--- THE DATA ---

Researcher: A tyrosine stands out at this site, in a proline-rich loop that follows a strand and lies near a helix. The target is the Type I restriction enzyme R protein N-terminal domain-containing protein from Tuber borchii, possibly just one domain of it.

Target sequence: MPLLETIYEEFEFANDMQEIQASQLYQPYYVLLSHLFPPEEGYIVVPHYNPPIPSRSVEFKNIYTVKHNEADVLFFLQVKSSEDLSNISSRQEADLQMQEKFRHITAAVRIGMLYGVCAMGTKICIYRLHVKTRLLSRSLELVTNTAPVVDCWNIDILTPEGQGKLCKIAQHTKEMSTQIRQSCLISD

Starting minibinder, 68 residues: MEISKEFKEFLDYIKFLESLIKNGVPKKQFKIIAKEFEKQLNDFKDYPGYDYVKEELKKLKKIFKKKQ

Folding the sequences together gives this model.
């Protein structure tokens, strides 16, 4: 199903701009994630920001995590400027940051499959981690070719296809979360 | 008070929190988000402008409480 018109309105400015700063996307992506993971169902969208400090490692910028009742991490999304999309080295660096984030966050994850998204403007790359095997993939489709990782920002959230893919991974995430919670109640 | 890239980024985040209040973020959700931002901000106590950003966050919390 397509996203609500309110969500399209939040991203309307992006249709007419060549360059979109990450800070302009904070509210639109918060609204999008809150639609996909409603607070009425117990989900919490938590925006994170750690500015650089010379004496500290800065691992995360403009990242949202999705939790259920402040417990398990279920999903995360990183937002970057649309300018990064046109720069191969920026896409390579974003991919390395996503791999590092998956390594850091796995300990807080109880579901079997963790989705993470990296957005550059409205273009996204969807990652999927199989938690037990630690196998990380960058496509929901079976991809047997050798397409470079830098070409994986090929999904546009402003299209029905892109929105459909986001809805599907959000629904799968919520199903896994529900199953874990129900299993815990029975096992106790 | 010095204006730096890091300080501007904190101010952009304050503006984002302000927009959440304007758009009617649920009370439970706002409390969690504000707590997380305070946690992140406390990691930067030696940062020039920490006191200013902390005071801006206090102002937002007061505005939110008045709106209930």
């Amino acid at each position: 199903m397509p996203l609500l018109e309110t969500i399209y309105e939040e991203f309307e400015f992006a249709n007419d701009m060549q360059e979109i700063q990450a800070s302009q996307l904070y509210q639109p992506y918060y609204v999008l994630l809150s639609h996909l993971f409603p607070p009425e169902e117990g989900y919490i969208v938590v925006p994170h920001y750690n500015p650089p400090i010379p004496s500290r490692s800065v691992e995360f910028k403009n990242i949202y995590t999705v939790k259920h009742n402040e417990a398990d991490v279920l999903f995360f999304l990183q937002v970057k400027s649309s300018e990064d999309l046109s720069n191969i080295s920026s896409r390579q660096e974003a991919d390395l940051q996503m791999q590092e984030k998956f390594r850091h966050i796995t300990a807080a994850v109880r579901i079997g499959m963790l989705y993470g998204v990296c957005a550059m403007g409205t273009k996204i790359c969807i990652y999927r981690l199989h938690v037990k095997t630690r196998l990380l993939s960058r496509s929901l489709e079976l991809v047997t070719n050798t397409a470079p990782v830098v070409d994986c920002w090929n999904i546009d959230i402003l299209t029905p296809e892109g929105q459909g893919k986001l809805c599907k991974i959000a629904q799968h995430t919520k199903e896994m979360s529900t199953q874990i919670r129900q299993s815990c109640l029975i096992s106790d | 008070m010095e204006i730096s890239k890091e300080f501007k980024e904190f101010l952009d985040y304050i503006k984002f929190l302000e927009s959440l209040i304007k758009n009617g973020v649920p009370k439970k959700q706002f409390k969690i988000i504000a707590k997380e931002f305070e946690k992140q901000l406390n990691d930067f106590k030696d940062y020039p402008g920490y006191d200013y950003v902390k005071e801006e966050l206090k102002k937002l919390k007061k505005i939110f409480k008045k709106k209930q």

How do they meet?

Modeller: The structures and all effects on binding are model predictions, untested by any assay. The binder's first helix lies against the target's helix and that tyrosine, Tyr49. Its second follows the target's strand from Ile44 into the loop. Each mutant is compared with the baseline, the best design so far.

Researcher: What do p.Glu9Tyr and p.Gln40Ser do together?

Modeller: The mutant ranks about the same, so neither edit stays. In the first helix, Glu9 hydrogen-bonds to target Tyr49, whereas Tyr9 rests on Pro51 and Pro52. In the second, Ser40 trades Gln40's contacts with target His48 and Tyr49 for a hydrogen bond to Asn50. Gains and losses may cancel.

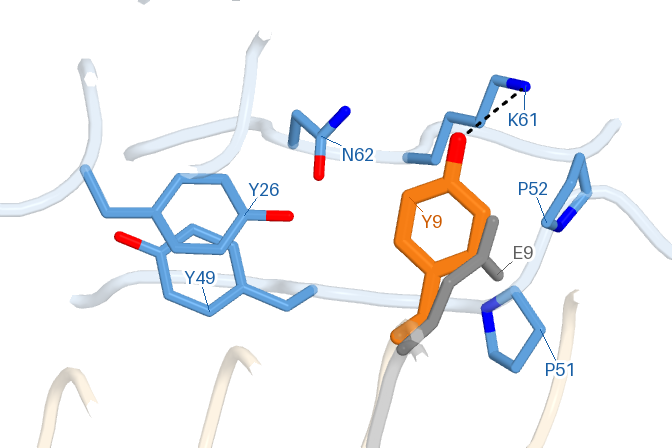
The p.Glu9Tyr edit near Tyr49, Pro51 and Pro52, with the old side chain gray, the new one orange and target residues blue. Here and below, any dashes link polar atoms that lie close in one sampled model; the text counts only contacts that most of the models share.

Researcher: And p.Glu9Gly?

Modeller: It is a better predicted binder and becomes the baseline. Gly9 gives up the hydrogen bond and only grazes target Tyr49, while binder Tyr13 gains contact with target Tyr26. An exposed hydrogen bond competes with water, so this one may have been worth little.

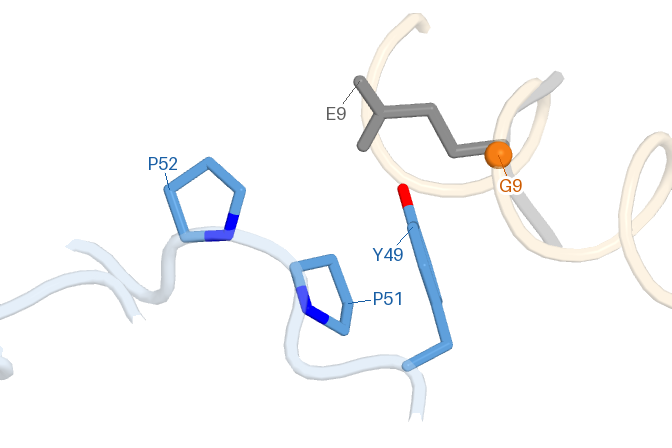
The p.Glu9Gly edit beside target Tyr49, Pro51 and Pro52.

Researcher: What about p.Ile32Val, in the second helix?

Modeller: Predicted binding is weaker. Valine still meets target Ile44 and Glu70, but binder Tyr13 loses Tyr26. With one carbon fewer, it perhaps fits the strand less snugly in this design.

---

PROBLEM TO SOLVE
Determine the number of lines in the data that include the string "What". Only that number belongs in the answer.

RESPONSE AREA
2